# [INSTRUCTIONS FOR THE TASK]
Only the lines from the one containing "N13->G and I12->V" through the one containing "Solution: They leave" should be printed, exactly as they appear below, with both ends included.

# [DATA RECORDS]
↓
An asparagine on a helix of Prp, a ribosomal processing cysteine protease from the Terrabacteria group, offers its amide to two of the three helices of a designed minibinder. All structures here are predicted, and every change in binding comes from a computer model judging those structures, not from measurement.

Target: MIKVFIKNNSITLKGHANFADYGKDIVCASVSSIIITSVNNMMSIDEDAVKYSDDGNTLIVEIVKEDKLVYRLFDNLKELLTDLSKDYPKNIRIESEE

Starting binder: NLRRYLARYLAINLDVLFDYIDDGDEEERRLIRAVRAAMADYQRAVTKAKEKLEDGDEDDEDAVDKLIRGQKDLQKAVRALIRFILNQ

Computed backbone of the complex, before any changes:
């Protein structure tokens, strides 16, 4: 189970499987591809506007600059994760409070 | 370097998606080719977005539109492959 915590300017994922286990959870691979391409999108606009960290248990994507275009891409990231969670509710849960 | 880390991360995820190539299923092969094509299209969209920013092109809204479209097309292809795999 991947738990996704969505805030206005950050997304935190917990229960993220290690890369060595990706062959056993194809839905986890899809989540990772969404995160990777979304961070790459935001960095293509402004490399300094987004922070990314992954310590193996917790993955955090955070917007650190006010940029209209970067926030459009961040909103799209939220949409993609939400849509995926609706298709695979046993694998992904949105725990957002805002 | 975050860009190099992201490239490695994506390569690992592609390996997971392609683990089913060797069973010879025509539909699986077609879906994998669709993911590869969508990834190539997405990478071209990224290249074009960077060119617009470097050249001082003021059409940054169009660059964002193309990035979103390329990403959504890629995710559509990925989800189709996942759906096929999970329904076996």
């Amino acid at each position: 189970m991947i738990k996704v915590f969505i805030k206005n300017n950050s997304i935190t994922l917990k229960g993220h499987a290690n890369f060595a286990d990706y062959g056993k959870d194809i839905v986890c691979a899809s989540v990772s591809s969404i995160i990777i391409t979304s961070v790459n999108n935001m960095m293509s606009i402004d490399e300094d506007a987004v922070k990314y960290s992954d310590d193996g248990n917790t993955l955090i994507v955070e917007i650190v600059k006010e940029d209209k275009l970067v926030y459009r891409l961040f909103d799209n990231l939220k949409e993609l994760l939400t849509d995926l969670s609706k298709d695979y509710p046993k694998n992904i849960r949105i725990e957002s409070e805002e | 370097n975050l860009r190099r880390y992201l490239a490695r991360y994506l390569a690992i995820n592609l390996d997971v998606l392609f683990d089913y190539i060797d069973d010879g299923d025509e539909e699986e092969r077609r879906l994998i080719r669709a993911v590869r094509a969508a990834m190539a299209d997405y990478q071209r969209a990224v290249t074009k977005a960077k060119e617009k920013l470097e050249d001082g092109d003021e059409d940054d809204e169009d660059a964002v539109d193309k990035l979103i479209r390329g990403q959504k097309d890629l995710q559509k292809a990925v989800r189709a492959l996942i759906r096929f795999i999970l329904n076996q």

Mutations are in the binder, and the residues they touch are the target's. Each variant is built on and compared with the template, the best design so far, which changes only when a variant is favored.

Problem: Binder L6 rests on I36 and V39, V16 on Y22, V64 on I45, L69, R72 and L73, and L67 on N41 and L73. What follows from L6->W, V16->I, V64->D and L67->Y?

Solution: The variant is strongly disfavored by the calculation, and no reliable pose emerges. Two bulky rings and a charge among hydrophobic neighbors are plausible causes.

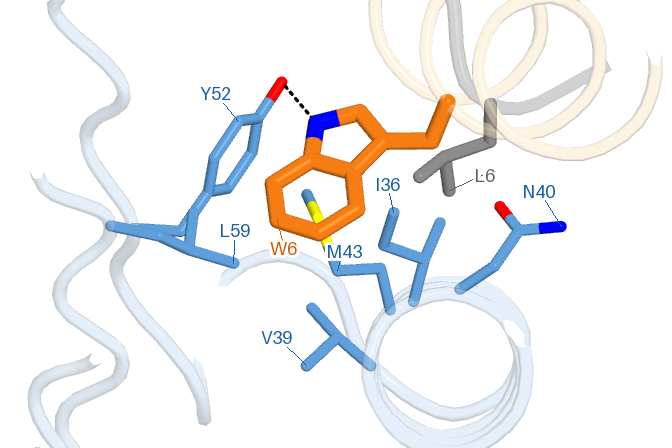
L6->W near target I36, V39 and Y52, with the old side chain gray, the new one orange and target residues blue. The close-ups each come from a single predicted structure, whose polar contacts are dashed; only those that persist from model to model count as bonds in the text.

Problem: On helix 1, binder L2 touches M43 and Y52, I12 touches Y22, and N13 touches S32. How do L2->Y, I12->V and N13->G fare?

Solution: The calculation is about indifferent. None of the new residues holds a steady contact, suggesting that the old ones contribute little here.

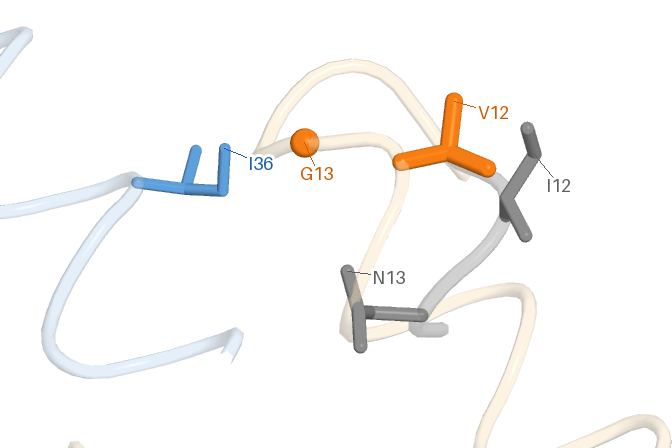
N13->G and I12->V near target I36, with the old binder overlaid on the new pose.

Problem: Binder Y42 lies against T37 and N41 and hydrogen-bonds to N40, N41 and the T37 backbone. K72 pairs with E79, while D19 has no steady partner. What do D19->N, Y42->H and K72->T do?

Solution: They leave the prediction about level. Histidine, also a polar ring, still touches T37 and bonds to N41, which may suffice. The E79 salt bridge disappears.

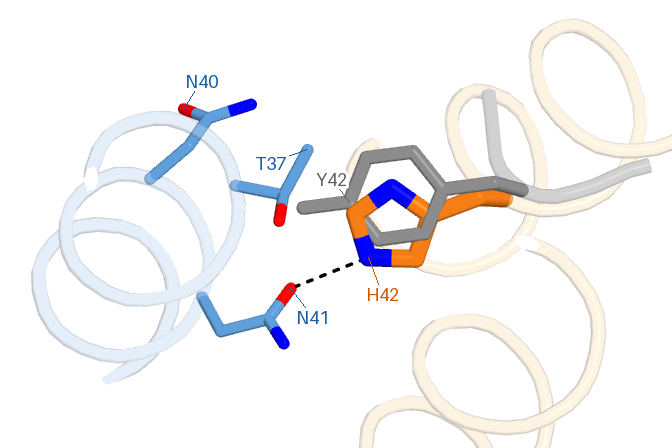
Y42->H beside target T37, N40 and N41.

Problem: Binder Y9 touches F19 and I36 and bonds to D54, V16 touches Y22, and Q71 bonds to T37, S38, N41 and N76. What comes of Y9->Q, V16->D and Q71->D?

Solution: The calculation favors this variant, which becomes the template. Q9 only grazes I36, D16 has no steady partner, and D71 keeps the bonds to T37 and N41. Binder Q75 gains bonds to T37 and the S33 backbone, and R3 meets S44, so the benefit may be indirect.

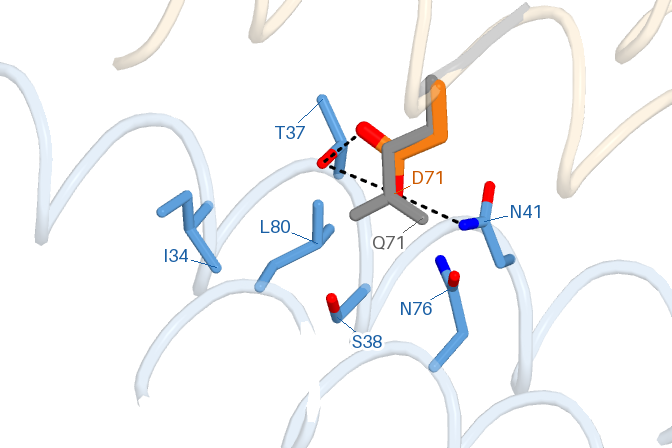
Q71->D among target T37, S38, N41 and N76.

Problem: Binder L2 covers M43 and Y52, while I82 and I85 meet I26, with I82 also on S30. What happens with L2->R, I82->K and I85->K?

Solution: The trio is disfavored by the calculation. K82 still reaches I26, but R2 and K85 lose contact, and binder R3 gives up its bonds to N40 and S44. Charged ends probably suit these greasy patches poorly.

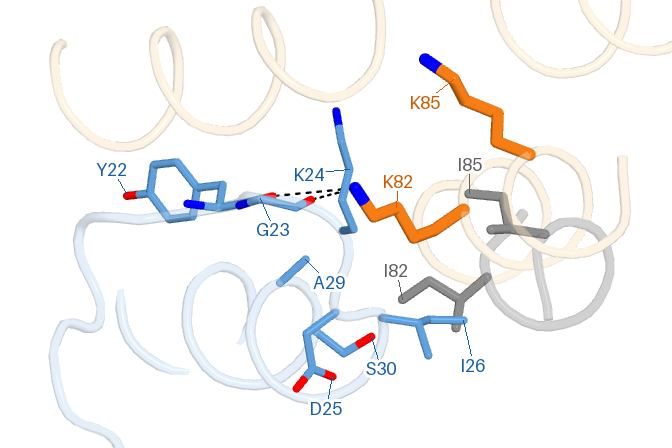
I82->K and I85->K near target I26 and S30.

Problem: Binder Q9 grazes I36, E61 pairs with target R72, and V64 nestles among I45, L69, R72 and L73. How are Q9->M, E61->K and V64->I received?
↑
# [OUTPUT FOR THIS EXERCISE]
N13->G and I12->V near target I36, with the old binder overlaid on the new pose.

Problem: Binder Y42 lies against T37 and N41 and hydrogen-bonds to N40, N41 and the T37 backbone. K72 pairs with E79, while D19 has no steady partner. What do D19->N, Y42->H and K72->T do?

Solution: They leave the prediction about level. Histidine, also a polar ring, still touches T37 and bonds to N41, which may suffice. The E79 salt bridge disappears.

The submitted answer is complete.